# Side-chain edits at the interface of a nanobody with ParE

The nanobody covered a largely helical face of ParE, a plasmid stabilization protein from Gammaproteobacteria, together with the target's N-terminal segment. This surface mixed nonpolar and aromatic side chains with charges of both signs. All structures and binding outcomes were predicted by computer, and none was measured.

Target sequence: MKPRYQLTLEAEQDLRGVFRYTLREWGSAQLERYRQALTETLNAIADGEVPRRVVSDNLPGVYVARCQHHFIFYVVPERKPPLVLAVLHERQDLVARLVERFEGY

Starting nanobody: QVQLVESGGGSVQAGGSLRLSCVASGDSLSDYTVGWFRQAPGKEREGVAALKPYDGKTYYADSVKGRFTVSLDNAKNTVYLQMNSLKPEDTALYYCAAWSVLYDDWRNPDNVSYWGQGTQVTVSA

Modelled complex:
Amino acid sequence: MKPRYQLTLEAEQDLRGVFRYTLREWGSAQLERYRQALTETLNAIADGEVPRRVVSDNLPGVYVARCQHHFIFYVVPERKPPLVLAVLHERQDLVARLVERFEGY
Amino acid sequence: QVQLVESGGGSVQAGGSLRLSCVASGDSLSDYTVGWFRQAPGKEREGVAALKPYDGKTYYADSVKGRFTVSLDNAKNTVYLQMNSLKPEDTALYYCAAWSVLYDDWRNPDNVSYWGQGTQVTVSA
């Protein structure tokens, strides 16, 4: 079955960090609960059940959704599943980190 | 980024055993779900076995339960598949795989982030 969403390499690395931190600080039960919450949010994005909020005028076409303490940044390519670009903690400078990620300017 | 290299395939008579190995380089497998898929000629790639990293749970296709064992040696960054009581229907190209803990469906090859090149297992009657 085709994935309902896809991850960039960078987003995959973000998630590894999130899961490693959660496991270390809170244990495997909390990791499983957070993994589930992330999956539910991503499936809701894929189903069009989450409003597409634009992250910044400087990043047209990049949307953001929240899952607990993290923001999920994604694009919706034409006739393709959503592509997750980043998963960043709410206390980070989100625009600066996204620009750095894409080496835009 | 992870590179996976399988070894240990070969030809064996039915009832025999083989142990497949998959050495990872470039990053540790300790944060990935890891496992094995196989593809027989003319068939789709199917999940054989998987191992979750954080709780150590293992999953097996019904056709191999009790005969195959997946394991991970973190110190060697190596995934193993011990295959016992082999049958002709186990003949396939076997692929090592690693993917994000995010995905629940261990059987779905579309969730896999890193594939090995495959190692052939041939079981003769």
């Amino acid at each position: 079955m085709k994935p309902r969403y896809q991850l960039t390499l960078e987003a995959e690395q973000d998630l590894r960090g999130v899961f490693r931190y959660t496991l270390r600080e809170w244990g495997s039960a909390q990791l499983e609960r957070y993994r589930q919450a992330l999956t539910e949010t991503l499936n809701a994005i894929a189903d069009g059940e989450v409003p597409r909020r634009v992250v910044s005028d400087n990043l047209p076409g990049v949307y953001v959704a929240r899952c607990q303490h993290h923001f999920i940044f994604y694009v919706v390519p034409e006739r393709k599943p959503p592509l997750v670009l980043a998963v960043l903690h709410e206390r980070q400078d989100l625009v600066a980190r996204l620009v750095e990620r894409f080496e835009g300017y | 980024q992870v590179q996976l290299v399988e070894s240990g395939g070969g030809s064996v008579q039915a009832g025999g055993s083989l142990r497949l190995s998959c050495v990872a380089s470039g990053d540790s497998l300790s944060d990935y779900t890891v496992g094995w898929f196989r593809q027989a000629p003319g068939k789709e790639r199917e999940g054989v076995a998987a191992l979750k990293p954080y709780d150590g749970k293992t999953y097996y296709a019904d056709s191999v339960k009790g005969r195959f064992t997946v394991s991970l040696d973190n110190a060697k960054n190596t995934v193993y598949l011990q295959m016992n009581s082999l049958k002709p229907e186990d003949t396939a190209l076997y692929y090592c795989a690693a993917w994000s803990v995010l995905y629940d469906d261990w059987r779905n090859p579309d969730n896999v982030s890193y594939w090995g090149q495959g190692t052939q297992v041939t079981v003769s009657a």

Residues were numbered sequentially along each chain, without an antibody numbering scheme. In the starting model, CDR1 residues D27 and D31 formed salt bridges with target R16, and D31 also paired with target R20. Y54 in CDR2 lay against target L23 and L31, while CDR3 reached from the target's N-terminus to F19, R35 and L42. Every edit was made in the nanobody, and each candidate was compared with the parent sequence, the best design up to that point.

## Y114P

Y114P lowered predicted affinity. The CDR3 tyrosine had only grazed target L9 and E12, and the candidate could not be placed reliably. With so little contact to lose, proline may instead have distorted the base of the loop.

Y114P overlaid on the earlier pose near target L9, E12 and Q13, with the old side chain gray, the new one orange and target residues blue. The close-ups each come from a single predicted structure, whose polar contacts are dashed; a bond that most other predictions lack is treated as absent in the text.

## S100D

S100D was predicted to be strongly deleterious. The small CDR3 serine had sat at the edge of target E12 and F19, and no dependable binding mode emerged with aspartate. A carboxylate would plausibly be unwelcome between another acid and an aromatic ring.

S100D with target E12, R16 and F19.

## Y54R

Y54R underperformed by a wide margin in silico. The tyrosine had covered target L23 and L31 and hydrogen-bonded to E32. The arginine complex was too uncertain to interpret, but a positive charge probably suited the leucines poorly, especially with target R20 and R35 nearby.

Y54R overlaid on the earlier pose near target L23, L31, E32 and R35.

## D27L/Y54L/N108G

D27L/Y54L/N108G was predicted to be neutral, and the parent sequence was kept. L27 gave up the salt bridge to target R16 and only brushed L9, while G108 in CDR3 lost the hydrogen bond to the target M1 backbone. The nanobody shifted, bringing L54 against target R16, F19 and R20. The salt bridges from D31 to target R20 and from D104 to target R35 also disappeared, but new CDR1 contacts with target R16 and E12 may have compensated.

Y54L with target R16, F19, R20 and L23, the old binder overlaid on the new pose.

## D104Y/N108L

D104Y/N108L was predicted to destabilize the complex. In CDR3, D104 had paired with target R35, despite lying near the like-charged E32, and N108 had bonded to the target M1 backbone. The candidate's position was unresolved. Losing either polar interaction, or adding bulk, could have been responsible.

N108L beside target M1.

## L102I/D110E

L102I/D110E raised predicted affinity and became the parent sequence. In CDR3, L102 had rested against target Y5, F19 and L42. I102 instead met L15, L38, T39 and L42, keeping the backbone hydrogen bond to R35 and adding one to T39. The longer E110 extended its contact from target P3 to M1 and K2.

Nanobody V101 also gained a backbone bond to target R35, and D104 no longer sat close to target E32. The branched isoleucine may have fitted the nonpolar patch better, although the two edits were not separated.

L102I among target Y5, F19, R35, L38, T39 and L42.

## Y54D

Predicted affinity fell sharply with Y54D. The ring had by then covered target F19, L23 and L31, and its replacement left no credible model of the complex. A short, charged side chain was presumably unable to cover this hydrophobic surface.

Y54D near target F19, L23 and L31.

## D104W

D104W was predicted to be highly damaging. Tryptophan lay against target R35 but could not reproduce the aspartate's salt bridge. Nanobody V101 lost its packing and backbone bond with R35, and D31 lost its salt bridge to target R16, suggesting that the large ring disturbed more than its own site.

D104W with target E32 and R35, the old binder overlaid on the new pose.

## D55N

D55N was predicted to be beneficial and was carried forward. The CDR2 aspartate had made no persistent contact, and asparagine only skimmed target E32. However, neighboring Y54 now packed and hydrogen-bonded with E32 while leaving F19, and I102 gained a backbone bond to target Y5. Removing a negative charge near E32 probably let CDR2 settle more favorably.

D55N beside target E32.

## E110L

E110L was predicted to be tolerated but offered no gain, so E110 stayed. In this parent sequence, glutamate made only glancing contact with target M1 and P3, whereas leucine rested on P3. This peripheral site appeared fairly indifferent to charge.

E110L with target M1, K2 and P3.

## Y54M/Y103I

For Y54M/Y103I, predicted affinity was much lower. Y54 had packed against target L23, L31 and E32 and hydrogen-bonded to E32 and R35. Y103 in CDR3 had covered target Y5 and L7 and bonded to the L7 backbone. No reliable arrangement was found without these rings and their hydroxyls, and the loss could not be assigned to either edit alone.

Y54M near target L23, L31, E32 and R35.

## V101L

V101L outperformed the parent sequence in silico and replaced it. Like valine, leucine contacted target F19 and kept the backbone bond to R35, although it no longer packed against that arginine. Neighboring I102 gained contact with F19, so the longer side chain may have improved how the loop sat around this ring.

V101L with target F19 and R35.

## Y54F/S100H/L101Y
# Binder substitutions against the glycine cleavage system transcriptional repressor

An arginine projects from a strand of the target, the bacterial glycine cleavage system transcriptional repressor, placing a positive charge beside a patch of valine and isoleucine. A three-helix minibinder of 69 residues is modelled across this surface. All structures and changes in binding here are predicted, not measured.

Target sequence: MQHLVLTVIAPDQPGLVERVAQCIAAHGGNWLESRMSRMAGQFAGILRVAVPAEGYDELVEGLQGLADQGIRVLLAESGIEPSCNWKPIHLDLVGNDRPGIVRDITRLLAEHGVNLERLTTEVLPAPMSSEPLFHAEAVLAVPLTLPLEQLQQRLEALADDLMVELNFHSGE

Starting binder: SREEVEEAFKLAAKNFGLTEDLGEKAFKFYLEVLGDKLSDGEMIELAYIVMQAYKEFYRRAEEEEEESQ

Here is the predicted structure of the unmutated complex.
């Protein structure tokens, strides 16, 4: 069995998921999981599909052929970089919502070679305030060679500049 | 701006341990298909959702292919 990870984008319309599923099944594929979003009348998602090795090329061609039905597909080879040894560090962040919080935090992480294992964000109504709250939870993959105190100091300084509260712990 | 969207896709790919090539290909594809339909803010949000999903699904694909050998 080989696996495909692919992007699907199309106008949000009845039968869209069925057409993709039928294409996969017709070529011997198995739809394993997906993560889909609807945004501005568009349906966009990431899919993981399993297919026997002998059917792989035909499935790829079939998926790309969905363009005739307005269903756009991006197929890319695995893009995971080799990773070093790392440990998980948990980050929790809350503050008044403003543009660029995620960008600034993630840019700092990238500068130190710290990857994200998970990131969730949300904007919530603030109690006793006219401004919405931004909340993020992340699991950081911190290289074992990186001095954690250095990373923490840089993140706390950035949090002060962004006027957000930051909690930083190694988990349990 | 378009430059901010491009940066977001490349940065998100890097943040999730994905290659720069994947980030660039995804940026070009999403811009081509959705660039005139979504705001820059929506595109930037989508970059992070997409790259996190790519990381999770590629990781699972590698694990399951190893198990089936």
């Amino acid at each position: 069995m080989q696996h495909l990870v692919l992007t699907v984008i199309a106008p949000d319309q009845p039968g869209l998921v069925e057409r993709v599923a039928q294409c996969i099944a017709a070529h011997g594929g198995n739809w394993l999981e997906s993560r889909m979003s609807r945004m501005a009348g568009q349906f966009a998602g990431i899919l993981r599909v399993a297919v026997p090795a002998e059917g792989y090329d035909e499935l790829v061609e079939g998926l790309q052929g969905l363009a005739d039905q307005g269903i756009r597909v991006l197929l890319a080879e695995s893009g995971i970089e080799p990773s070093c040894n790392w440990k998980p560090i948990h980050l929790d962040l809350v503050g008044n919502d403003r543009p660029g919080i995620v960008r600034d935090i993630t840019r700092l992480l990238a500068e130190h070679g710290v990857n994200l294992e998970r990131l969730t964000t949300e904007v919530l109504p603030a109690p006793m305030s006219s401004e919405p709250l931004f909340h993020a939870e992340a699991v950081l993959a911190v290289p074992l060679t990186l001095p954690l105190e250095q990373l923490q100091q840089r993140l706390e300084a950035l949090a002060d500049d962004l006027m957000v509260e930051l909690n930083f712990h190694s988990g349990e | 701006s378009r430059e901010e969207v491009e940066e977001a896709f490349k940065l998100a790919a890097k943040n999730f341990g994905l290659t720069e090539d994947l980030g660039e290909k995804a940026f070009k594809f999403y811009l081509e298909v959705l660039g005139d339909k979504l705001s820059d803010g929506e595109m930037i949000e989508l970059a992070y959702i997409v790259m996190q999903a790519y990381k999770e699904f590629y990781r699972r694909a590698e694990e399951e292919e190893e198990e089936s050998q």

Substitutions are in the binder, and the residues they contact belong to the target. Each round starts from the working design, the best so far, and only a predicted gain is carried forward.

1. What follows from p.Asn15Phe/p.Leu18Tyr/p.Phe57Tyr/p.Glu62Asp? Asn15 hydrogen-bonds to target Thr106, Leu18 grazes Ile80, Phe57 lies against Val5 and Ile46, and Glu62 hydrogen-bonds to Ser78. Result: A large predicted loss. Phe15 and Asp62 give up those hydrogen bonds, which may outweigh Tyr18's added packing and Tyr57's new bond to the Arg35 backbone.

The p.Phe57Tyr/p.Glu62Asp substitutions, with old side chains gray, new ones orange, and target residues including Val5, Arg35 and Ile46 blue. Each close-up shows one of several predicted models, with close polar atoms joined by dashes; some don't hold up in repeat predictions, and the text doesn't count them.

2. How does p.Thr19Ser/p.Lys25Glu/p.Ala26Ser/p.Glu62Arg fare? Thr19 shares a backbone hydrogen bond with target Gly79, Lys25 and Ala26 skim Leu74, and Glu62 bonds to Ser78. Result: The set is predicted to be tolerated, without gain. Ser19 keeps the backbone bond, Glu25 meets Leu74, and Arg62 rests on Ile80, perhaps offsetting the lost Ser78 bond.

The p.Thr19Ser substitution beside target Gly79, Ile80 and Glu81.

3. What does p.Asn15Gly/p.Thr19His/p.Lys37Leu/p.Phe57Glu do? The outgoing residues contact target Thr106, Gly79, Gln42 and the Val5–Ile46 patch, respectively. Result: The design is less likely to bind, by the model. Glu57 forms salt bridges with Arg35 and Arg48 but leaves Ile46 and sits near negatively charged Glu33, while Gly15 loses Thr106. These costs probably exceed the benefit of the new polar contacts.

────────────────────────────────────────

All that is wanted is the line with "The p.Thr19Ser substitution" and every later line in the entries, reproduced exactly.

The p.Thr19Ser substitution beside target Gly79, Ile80 and Glu81.

3. What does p.Asn15Gly/p.Thr19His/p.Lys37Leu/p.Phe57Glu do? The outgoing residues contact target Thr106, Gly79, Gln42 and the Val5–Ile46 patch, respectively. Result: The design is less likely to bind, by the model. Glu57 forms salt bridges with Arg35 and Arg48 but leaves Ile46 and sits near negatively charged Glu33, while Gly15 loses Thr106. These costs probably exceed the benefit of the new polar contacts.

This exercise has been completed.